Could you output every record below exactly as it appears?

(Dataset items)
►

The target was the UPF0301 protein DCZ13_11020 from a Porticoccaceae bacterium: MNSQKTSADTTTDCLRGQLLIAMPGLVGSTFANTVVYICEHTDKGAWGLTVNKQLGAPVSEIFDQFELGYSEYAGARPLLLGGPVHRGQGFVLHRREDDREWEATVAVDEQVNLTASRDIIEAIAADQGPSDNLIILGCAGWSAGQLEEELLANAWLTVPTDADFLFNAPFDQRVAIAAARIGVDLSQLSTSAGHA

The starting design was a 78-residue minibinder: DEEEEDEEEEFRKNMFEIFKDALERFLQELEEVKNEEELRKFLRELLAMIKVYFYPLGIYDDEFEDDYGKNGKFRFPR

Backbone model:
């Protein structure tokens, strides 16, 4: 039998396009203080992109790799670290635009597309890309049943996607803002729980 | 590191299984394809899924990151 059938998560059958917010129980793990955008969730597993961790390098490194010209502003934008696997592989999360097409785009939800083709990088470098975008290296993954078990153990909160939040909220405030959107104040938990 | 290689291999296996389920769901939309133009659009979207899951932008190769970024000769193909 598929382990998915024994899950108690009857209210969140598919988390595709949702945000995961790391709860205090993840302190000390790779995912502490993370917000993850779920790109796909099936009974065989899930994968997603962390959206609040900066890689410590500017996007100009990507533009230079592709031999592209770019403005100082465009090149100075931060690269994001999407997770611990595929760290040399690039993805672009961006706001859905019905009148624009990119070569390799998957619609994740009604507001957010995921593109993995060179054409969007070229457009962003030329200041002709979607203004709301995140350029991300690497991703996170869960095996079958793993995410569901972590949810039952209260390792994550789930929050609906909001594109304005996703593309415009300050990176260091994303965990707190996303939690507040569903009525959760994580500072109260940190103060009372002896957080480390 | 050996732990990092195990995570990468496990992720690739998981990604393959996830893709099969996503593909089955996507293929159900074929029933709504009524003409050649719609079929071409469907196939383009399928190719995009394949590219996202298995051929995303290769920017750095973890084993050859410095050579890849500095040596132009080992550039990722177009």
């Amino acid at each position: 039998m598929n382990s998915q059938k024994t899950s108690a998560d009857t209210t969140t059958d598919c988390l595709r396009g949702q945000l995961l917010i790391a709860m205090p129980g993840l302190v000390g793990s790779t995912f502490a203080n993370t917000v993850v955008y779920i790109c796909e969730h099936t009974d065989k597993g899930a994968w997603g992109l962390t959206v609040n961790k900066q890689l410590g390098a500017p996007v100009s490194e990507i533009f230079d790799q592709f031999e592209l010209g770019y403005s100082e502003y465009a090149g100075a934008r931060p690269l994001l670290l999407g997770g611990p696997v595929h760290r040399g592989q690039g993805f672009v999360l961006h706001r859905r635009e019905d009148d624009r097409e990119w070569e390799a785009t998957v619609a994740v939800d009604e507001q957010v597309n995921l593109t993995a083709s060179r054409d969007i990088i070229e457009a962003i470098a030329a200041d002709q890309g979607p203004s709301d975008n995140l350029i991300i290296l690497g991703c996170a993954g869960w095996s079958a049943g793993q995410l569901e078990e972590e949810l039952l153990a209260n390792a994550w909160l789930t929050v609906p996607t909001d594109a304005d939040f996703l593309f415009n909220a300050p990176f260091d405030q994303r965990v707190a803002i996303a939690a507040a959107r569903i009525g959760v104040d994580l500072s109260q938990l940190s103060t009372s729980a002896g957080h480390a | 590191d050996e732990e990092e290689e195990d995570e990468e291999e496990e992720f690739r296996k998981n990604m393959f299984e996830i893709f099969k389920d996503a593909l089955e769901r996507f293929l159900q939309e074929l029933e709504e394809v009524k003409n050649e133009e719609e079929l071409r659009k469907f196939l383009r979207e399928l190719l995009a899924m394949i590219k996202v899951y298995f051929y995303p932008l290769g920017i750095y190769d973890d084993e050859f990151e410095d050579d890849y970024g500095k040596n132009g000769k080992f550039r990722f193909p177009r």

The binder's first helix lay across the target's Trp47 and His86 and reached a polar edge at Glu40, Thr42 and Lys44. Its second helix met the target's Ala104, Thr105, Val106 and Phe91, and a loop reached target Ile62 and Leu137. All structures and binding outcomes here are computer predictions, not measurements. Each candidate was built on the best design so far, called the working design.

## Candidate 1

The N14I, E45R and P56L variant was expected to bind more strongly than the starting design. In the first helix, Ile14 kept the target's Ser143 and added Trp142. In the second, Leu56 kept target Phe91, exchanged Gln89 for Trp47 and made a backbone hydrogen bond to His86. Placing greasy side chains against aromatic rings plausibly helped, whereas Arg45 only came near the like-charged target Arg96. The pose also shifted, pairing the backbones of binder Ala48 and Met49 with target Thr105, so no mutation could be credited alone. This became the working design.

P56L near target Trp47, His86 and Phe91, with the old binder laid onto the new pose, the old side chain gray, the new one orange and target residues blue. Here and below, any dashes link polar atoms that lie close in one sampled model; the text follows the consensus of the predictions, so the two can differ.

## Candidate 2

◄

Solution to this exercise =
The target was the UPF0301 protein DCZ13_11020 from a Porticoccaceae bacterium: MNSQKTSADTTTDCLRGQLLIAMPGLVGSTFANTVVYICEHTDKGAWGLTVNKQLGAPVSEIFDQFELGYSEYAGARPLLLGGPVHRGQGFVLHRREDDREWEATVAVDEQVNLTASRDIIEAIAADQGPSDNLIILGCAGWSAGQLEEELLANAWLTVPTDADFLFNAPFDQRVAIAAARIGVDLSQLSTSAGHA

The starting design was a 78-residue minibinder: DEEEEDEEEEFRKNMFEIFKDALERFLQELEEVKNEEELRKFLRELLAMIKVYFYPLGIYDDEFEDDYGKNGKFRFPR

Backbone model:
């Protein structure tokens, strides 16, 4: 039998396009203080992109790799670290635009597309890309049943996607803002729980 | 590191299984394809899924990151 059938998560059958917010129980793990955008969730597993961790390098490194010209502003934008696997592989999360097409785009939800083709990088470098975008290296993954078990153990909160939040909220405030959107104040938990 | 290689291999296996389920769901939309133009659009979207899951932008190769970024000769193909 598929382990998915024994899950108690009857209210969140598919988390595709949702945000995961790391709860205090993840302190000390790779995912502490993370917000993850779920790109796909099936009974065989899930994968997603962390959206609040900066890689410590500017996007100009990507533009230079592709031999592209770019403005100082465009090149100075931060690269994001999407997770611990595929760290040399690039993805672009961006706001859905019905009148624009990119070569390799998957619609994740009604507001957010995921593109993995060179054409969007070229457009962003030329200041002709979607203004709301995140350029991300690497991703996170869960095996079958793993995410569901972590949810039952209260390792994550789930929050609906909001594109304005996703593309415009300050990176260091994303965990707190996303939690507040569903009525959760994580500072109260940190103060009372002896957080480390 | 050996732990990092195990995570990468496990992720690739998981990604393959996830893709099969996503593909089955996507293929159900074929029933709504009524003409050649719609079929071409469907196939383009399928190719995009394949590219996202298995051929995303290769920017750095973890084993050859410095050579890849500095040596132009080992550039990722177009």
């Amino acid at each position: 039998m598929n382990s998915q059938k024994t899950s108690a998560d009857t209210t969140t059958d598919c988390l595709r396009g949702q945000l995961l917010i790391a709860m205090p129980g993840l302190v000390g793990s790779t995912f502490a203080n993370t917000v993850v955008y779920i790109c796909e969730h099936t009974d065989k597993g899930a994968w997603g992109l962390t959206v609040n961790k900066q890689l410590g390098a500017p996007v100009s490194e990507i533009f230079d790799q592709f031999e592209l010209g770019y403005s100082e502003y465009a090149g100075a934008r931060p690269l994001l670290l999407g997770g611990p696997v595929h760290r040399g592989q690039g993805f672009v999360l961006h706001r859905r635009e019905d009148d624009r097409e990119w070569e390799a785009t998957v619609a994740v939800d009604e507001q957010v597309n995921l593109t993995a083709s060179r054409d969007i990088i070229e457009a962003i470098a030329a200041d002709q890309g979607p203004s709301d975008n995140l350029i991300i290296l690497g991703c996170a993954g869960w095996s079958a049943g793993q995410l569901e078990e972590e949810l039952l153990a209260n390792a994550w909160l789930t929050v609906p996607t909001d594109a304005d939040f996703l593309f415009n909220a300050p990176f260091d405030q994303r965990v707190a803002i996303a939690a507040a959107r569903i009525g959760v104040d994580l500072s109260q938990l940190s103060t009372s729980a002896g957080h480390a | 590191d050996e732990e990092e290689e195990d995570e990468e291999e496990e992720f690739r296996k998981n990604m393959f299984e996830i893709f099969k389920d996503a593909l089955e769901r996507f293929l159900q939309e074929l029933e709504e394809v009524k003409n050649e133009e719609e079929l071409r659009k469907f196939l383009r979207e399928l190719l995009a899924m394949i590219k996202v899951y298995f051929y995303p932008l290769g920017i750095y190769d973890d084993e050859f990151e410095d050579d890849y970024g500095k040596n132009g000769k080992f550039r990722f193909p177009r």

The binder's first helix lay across the target's Trp47 and His86 and reached a polar edge at Glu40, Thr42 and Lys44. Its second helix met the target's Ala104, Thr105, Val106 and Phe91, and a loop reached target Ile62 and Leu137. All structures and binding outcomes here are computer predictions, not measurements. Each candidate was built on the best design so far, called the working design.

## Candidate 1

The N14I, E45R and P56L variant was expected to bind more strongly than the starting design. In the first helix, Ile14 kept the target's Ser143 and added Trp142. In the second, Leu56 kept target Phe91, exchanged Gln89 for Trp47 and made a backbone hydrogen bond to His86. Placing greasy side chains against aromatic rings plausibly helped, whereas Arg45 only came near the like-charged target Arg96. The pose also shifted, pairing the backbones of binder Ala48 and Met49 with target Thr105, so no mutation could be credited alone. This became the working design.

P56L near target Trp47, His86 and Phe91, with the old binder laid onto the new pose, the old side chain gray, the new one orange and target residues blue. Here and below, any dashes link polar atoms that lie close in one sampled model; the text follows the consensus of the predictions, so the two can differ.

## Candidate 2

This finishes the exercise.